本論文以現場可規劃邏輯閘陣列(Field Programmable Gate Array,FPGA)實現應用於永磁同步馬達的感測與無感測速度控制IC，電路實現方式採用階層式、模組化的設計方式，降低其複雜度，並以電路並用的概念，降低邏輯閘數量，達到最佳化的目的。弦波型永磁同步馬達的控制方法，包括使用線性型霍爾感測器之速度控制架構，以及以定子磁通估測為基礎之無感測速度控制。首先利用線性型霍爾感測器訊號做為轉子位置之參考，達到磁場導向控制的目的。另一方面，無感測演算法以磁通鏈增量與正規化的反抗電動勢函數估測轉子角度變化量。此無感測演算法對於因數位化處理的量化誤差，以及回授訊號的雜訊所造的轉子角度估測誤差具有內迴路的自動修正機制。數學分析與電腦模擬驗證了此方法的強健性。然而，馬達參數的變異，以及回授訊號的不準確仍會導致估測誤差，對此本論文亦呈現分析與模擬之結果。根據這個以定子磁通估測為基礎的方法，本論文提出一種新型的演算法，此新型演算法加入了估測反抗電動勢峰值為另一個參數，藉由調整其比重能得到較原演算法為佳的估測性能。所設計之數位電路，藉由ModelSim/Simulink/PSIM軟體進行系統整合模擬，並分析取樣頻率對轉速估測之影響，以期所設計的控制系統能達到快速與精確的速度響應。本論文所設計的IC具有可程式化的特點，且透過JTAG下載線可觀測控制IC內各個參數及變數。實驗結果驗證了使用線性型霍爾感測器以及無感測控制方法的可行性與性能。
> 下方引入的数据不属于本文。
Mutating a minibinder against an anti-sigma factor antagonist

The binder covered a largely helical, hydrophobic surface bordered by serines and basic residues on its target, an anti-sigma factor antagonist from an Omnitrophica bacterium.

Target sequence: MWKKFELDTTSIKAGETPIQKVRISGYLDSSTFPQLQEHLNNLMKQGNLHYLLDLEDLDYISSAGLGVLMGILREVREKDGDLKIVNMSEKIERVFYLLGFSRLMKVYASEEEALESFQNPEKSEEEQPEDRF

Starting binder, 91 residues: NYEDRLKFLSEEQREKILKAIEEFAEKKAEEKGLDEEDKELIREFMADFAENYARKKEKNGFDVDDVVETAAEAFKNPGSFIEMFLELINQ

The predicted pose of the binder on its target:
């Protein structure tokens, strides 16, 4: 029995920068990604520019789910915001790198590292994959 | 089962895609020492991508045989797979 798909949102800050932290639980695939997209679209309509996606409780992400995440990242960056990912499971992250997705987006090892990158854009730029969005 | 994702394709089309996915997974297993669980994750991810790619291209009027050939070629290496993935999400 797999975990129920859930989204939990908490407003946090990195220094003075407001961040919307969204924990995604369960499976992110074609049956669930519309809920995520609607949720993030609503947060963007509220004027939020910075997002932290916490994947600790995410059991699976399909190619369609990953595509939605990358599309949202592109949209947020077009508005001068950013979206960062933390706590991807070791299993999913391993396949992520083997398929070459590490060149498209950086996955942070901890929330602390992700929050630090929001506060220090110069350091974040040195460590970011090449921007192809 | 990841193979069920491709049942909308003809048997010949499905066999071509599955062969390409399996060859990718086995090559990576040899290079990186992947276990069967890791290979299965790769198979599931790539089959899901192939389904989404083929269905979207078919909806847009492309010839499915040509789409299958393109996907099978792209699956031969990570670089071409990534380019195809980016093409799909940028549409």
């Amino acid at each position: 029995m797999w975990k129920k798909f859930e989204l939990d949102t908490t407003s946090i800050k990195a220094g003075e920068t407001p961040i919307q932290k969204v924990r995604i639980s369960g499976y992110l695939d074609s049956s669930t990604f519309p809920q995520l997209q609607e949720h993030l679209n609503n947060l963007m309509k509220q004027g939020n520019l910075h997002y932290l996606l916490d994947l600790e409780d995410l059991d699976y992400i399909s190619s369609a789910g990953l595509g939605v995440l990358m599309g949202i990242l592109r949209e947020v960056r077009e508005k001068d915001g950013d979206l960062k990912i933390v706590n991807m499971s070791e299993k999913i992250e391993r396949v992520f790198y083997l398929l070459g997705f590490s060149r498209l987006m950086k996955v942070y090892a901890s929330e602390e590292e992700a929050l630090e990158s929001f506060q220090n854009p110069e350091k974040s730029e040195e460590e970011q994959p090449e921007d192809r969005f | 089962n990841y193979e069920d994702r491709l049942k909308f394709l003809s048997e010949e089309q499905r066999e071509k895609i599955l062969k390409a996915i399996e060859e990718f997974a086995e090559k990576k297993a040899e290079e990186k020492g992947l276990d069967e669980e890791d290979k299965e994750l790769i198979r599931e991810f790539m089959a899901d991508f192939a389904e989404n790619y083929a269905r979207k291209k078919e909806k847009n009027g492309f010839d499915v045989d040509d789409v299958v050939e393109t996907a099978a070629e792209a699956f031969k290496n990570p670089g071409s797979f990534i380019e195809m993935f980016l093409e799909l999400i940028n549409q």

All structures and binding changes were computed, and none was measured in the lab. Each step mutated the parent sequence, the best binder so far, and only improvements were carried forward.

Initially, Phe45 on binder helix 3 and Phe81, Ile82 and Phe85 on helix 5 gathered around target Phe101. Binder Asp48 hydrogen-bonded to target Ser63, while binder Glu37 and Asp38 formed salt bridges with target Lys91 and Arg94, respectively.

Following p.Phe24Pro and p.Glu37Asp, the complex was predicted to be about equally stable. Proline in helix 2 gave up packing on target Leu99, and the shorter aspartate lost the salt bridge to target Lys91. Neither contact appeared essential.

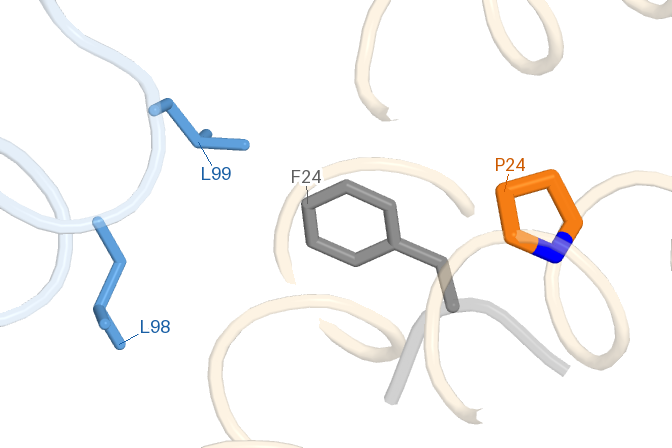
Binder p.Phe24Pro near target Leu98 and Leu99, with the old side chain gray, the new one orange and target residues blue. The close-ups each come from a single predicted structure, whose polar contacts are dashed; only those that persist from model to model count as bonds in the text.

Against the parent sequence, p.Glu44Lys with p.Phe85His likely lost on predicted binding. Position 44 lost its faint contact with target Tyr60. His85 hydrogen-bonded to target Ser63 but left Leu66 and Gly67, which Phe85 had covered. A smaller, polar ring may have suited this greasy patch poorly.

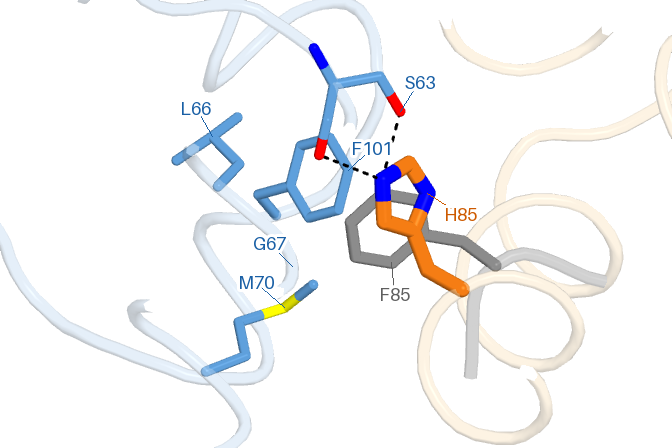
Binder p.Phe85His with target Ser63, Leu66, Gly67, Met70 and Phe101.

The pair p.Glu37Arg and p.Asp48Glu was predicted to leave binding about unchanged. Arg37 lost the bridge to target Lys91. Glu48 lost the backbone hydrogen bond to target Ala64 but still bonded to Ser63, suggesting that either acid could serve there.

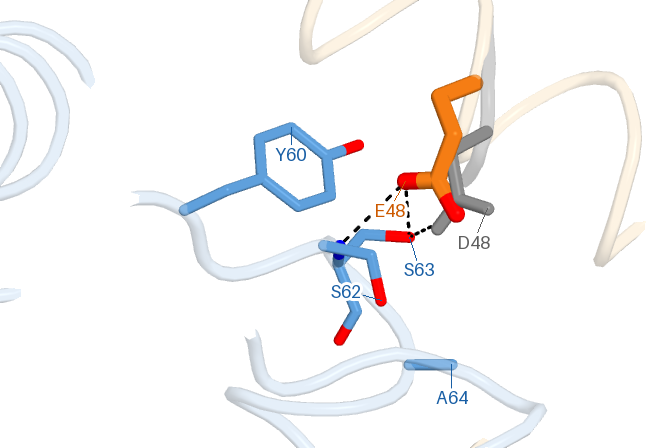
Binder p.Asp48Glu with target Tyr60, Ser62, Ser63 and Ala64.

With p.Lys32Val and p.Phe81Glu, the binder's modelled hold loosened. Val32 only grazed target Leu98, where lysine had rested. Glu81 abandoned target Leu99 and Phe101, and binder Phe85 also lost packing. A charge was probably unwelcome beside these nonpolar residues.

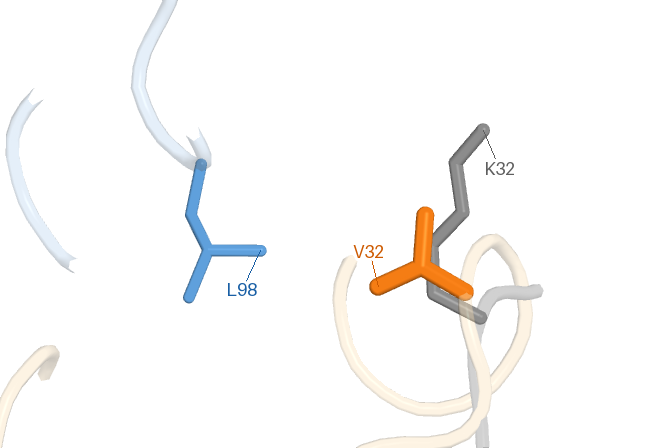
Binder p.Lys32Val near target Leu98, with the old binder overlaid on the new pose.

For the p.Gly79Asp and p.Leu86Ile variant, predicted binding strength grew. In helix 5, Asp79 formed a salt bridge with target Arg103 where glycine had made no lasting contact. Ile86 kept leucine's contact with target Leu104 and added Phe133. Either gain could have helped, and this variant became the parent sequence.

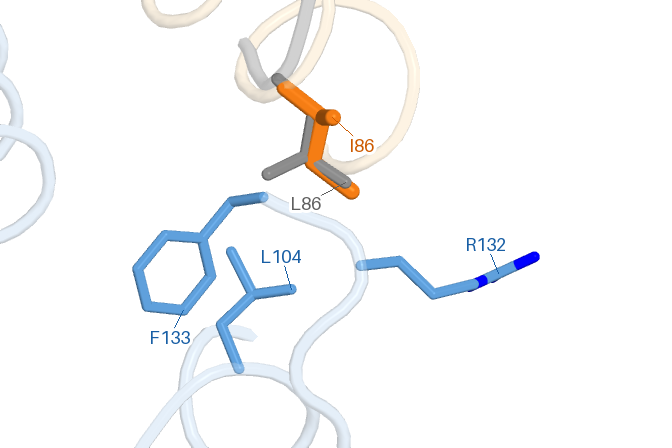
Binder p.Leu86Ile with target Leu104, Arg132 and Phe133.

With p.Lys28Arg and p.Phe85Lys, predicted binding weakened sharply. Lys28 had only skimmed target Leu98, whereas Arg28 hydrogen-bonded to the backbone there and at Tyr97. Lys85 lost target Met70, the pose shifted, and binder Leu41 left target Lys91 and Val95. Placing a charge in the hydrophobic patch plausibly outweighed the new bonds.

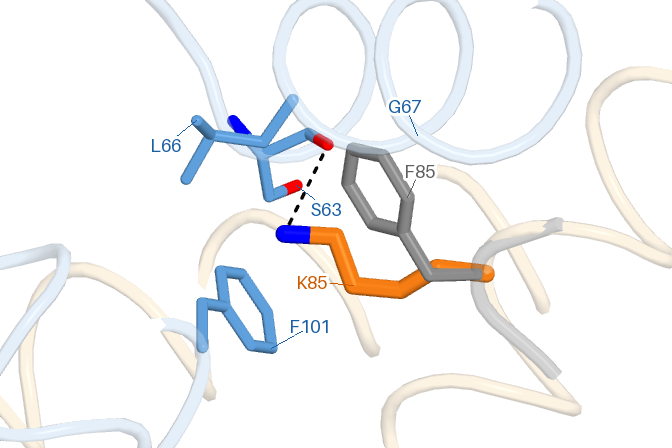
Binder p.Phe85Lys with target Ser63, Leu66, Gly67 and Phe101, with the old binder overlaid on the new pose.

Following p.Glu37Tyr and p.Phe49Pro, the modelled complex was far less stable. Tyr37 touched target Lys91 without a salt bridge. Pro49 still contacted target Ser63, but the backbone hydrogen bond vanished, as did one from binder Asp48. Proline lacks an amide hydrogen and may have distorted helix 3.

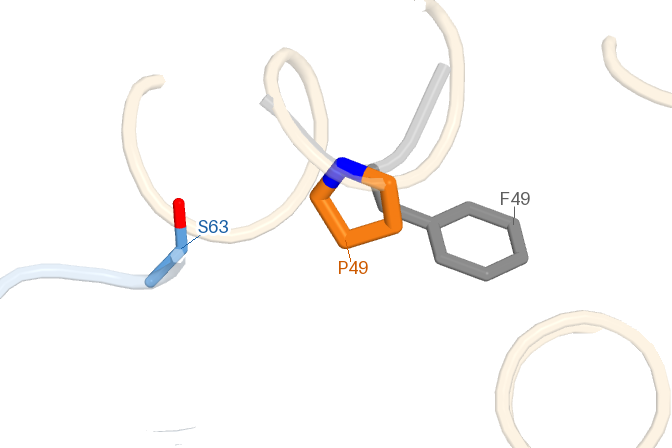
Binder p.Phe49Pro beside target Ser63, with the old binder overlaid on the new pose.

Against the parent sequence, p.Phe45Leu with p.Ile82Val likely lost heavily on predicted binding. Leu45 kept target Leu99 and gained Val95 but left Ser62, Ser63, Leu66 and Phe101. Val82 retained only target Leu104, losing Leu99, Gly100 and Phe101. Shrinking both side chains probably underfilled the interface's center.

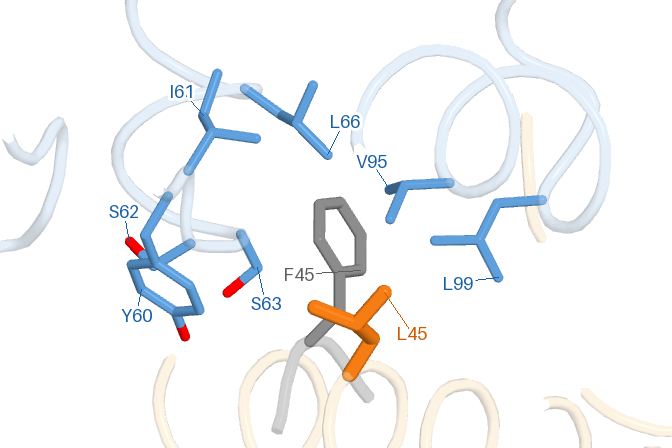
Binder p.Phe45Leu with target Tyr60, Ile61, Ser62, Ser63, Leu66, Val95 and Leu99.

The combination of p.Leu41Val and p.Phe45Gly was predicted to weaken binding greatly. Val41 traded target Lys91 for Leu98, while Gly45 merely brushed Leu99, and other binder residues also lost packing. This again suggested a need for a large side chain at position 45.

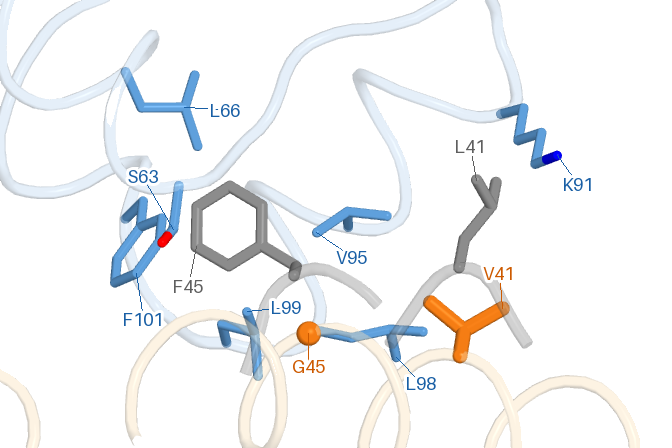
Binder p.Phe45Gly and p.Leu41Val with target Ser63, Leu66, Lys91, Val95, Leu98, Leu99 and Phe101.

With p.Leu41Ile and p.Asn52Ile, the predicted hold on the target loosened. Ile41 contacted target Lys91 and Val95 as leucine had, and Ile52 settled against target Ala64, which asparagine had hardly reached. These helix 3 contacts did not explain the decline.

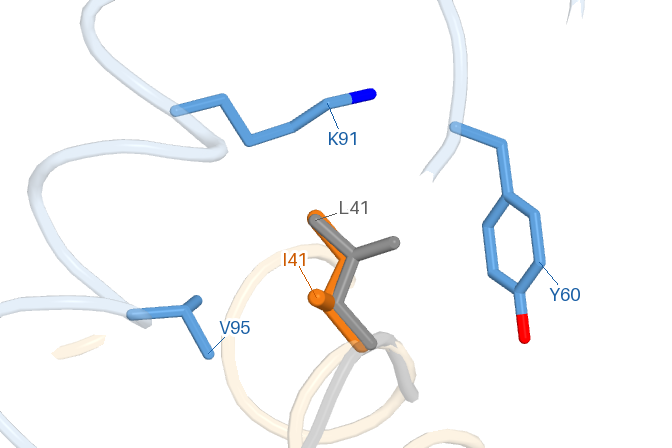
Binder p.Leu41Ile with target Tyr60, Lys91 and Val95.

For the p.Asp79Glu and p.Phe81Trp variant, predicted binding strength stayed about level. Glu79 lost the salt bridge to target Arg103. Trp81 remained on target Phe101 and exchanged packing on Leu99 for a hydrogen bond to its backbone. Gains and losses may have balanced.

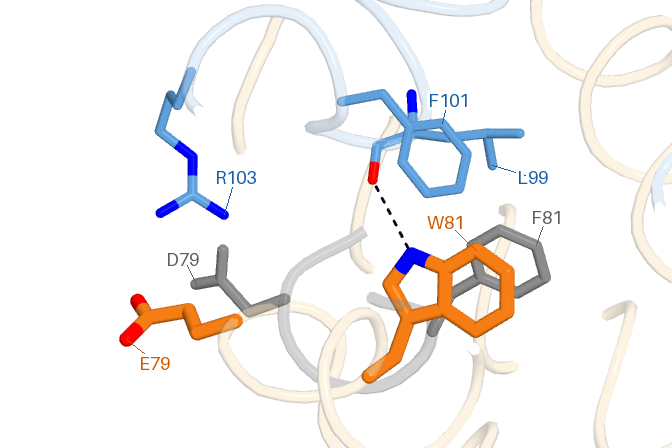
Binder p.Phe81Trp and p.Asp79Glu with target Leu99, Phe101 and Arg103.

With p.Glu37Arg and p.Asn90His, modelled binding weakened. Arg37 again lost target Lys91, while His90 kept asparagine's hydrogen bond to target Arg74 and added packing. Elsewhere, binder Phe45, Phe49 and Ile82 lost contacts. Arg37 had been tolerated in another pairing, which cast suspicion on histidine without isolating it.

This thesis presents the design and implementation of a sensors or sensorless speed control IC for permanent magnet synchronous motors (PMSMs). By using the hierarchical and modular realization strategy, the designed circuit can be re-used to reduce the design complexity and the total gate counts for optimum design. Two methodologies are presented: 1) a speed control architecture employing linear Hall effect sensors, and 2) a sensorless speed control scheme with a flux-based rotor position estimation algorithm. By using linear Hall effect sensors, the rotor position information can be obtained, and flux-oriented control (FOC) is achieved. On the other hand, the sensorless algorithm uses the incremental values of flux linkage and the normalized back-EMF functions to estimate incremental rotor position. An internal closed-loop correction mechanism within this algorithm can correct rotor position estimation drift, which could due to quantization error of digital processing or measurement noise. Mathematical analyses and numerical simulations demonstrate robustness of this sensorless algorithm. However, motor parameter variations and measurement inaccuracies still introduce rotor position estimation error. Sensitivity analyses to motor parameters and measured signals are also presented. According to this flux-based sensorless approach, a new algorithm is proposed. The estimated back-EMF peak value is involved in the new algorithm as an additional parameter. By tuning the weighting of the new parameter, better performance than the original algorithm’s can be obtained. By using ModelSim/Simulink/PSIM, the system-level simulation can be achieved and the influence of sampling rate on speed error is also presented. All registers in the proposed control IC can be observed via the JTAG download cable. An experimental platform has been constructed and results are given for verification.